No i wszystko ma swój koniec...
to ostatnie fotki, na podstawie których chcę pokazać, co nas najbardziej integrowało. Oczywiście stołówka i wyborne jedzenie, które nam serwowali gospodarze
Serwowali także różne smakołyki sami ZLOTOWICZE przywożąc ze sobą skomplikowane przetwory grzybowe i nalewki, których nazw już nie pamiętam, ani co kto serwował. Co chwilę ktoś przynosił coś nowego i tak przy każdym posiłku.
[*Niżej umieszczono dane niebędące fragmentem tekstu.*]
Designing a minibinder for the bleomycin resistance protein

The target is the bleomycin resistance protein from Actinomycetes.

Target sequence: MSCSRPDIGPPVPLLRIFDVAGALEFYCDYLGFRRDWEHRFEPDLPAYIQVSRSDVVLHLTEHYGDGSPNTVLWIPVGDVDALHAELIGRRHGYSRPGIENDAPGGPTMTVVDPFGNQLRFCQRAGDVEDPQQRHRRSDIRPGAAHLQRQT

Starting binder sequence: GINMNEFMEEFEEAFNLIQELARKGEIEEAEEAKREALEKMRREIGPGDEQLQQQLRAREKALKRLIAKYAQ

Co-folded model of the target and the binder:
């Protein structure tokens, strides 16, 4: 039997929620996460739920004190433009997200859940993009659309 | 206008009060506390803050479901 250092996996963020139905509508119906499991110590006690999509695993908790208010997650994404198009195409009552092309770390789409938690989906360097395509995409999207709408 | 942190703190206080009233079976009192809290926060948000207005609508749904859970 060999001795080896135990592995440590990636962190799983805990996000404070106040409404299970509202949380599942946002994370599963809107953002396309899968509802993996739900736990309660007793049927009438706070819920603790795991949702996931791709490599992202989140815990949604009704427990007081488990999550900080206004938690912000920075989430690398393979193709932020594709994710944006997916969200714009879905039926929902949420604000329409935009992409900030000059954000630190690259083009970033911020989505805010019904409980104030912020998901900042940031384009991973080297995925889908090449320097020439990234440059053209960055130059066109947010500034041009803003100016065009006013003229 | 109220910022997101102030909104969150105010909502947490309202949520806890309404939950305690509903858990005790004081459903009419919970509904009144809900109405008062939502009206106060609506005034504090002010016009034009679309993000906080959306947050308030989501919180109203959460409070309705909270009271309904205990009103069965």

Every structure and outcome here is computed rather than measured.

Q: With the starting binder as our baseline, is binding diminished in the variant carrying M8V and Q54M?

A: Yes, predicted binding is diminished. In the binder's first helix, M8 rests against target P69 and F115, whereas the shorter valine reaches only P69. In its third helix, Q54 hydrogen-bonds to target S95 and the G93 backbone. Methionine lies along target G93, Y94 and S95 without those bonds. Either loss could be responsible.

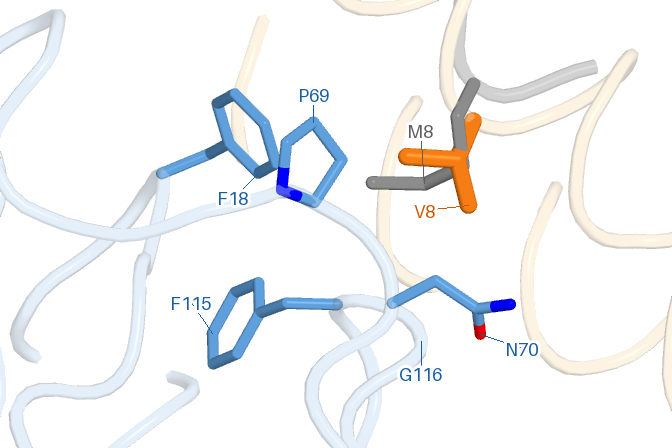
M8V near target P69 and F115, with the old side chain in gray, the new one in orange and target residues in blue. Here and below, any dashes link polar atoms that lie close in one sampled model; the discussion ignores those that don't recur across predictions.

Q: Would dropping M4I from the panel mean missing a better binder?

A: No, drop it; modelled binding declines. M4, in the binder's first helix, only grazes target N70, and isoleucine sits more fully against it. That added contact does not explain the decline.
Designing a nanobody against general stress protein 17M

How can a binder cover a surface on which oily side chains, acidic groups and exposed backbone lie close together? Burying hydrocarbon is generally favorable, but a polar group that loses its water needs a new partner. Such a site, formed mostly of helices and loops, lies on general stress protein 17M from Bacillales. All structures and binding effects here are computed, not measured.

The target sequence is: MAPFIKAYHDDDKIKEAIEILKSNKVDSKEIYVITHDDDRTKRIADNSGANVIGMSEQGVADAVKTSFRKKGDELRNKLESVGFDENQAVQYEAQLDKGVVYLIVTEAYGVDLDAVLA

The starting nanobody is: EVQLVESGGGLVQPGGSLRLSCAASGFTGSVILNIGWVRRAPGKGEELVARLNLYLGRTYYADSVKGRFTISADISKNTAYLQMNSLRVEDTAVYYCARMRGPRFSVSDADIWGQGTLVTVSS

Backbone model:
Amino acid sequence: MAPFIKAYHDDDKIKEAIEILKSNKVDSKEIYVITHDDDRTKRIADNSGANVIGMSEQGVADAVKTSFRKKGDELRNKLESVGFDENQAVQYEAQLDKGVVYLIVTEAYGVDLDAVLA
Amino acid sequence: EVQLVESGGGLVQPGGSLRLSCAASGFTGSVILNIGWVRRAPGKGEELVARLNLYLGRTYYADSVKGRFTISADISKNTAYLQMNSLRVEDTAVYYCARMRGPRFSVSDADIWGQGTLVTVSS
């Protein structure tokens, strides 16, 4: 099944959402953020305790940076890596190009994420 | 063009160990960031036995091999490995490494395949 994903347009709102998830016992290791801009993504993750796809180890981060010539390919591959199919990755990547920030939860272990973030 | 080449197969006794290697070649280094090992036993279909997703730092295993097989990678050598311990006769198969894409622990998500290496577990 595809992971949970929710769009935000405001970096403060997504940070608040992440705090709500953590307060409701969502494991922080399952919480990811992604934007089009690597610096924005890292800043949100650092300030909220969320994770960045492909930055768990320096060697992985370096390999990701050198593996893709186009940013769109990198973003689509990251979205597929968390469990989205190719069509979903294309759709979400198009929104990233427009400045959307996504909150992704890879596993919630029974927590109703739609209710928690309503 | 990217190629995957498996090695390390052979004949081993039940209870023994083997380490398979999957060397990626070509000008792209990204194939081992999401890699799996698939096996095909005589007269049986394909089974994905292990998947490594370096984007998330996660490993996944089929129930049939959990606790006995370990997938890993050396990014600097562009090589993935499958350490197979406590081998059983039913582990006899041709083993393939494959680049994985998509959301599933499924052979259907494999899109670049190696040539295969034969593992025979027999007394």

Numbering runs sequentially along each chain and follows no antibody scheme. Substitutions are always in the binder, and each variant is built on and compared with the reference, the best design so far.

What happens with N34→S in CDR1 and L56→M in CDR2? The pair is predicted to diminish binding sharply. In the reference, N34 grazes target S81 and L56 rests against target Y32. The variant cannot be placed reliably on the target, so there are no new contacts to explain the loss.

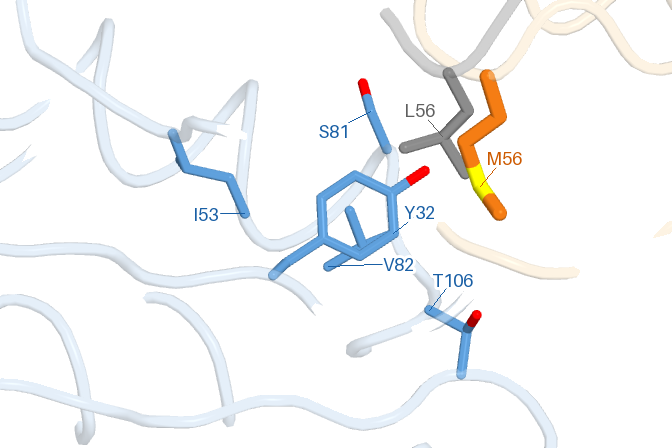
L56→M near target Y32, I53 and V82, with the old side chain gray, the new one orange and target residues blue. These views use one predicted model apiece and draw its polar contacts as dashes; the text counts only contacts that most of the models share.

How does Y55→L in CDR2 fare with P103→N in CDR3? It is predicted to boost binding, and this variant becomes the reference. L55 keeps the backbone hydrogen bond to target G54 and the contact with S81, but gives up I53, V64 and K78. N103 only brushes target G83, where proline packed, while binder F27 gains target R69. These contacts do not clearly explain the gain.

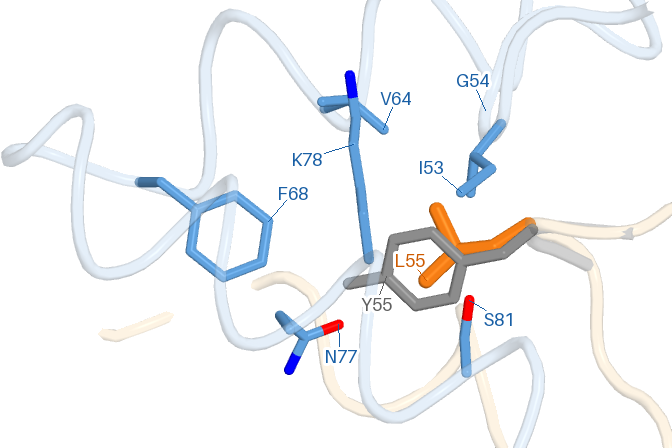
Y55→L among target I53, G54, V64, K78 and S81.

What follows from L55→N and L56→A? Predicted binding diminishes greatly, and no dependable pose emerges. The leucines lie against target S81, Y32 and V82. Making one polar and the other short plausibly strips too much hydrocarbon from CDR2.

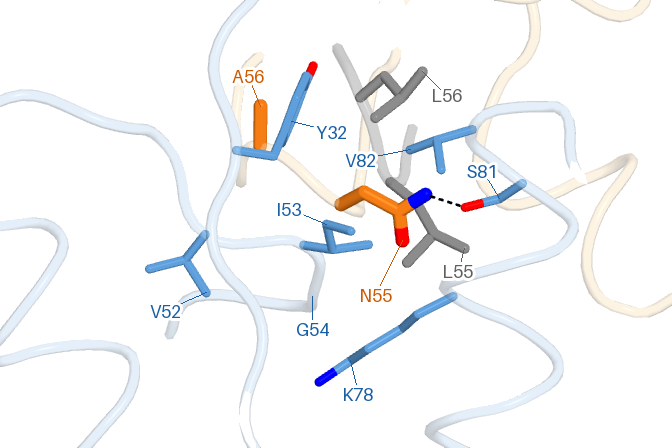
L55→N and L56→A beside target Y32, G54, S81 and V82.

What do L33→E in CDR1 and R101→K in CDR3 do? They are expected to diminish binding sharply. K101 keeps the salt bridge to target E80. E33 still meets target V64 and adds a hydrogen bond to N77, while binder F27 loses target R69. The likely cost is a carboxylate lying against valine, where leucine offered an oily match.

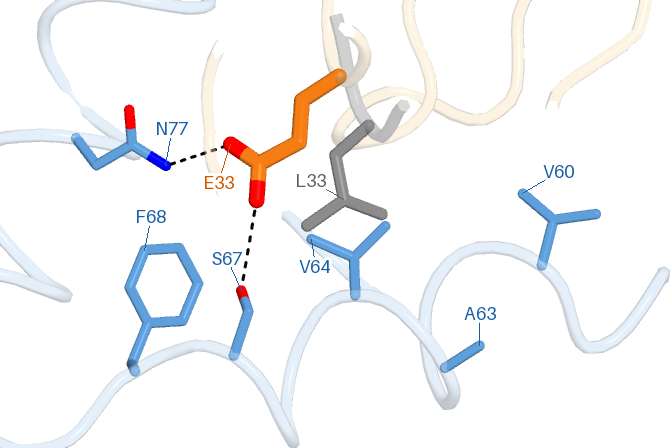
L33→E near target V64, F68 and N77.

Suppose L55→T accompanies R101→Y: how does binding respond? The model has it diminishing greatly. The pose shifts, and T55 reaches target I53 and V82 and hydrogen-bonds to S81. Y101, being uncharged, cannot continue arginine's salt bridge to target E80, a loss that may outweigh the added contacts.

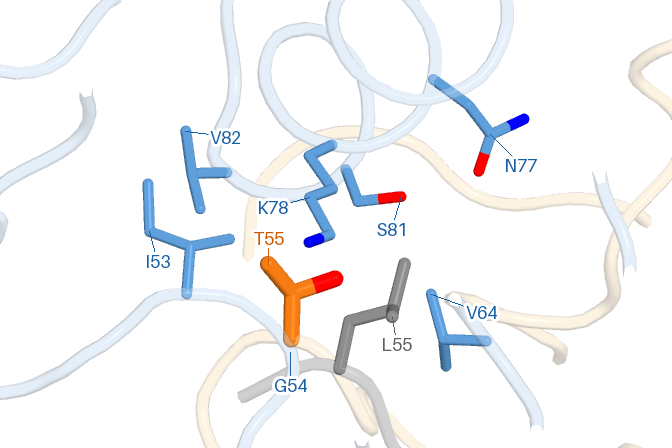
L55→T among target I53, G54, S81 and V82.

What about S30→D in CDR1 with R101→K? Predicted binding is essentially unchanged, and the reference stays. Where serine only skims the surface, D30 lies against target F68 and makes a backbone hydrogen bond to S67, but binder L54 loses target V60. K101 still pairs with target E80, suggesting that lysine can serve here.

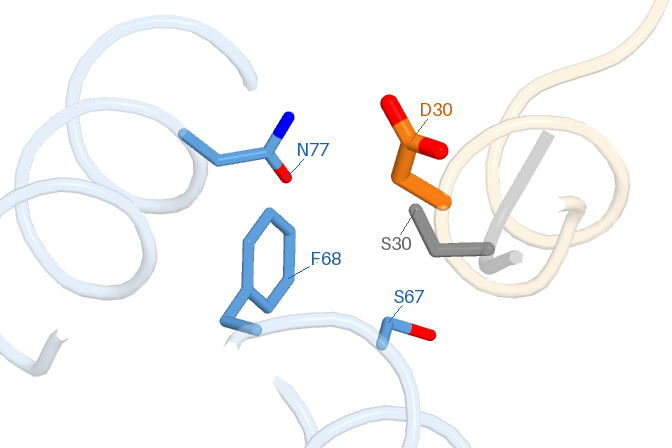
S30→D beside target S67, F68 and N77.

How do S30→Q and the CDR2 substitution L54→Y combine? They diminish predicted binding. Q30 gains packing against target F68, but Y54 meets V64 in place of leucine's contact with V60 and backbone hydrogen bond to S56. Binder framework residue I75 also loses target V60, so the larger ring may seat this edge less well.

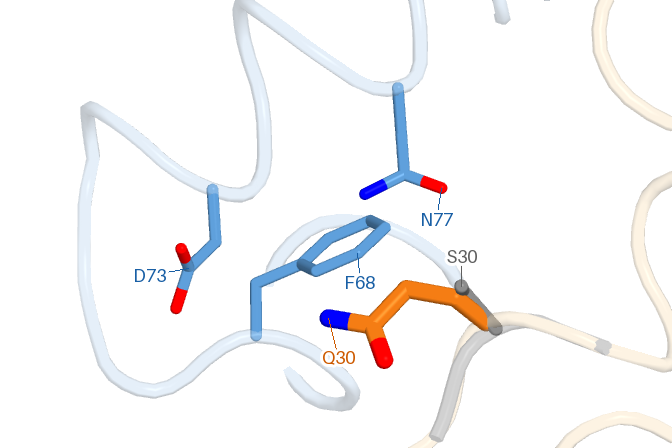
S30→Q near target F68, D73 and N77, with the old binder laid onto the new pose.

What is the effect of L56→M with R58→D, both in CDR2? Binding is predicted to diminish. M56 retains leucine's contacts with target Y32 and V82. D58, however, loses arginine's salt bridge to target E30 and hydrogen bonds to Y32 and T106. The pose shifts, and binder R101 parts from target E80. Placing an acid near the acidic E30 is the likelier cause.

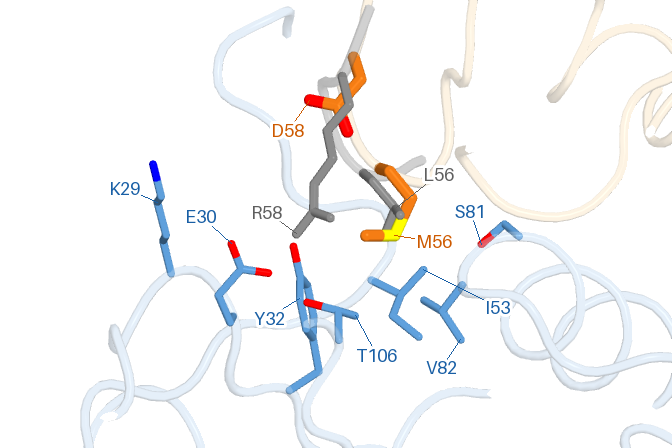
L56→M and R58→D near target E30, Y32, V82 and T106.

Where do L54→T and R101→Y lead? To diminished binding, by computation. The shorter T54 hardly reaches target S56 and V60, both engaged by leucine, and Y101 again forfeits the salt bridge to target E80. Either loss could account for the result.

Nalewki na Cantharellus cibarius, czy Laccaria amethystina, jeśli mnie pamięć nie myli, zimne piwo z beczki, które Dorota serwowała, śliwki Gaborsona (niezapomniane)... co jescze degustowałem???...kto pamięta, kto mi przypomni???
Finałem tych degustacji był również tort dla nowożeńców Arka i Ewy
Absolutnum hitem, był dzik uroczyście wwieziony na stołówkę...no, ale tego smaku i aromatu się nie zapomina, ani tego, że kto miał życzenie mógł dostać repetę. Ja miałem i dostałem i dalej degustowałem różne nalewki, a Old_Rysiu bardzo sie starał, czy mi czasem piwka od Doroty nie zabraknie...Tego się nie da opisać
TO TRZEBA PRZEŻYĆ Czas na małą refleksję:
Pomysł organizowania Zlotów okazał się poraz kolejny niezwykle owocnym przedsięwzieciem.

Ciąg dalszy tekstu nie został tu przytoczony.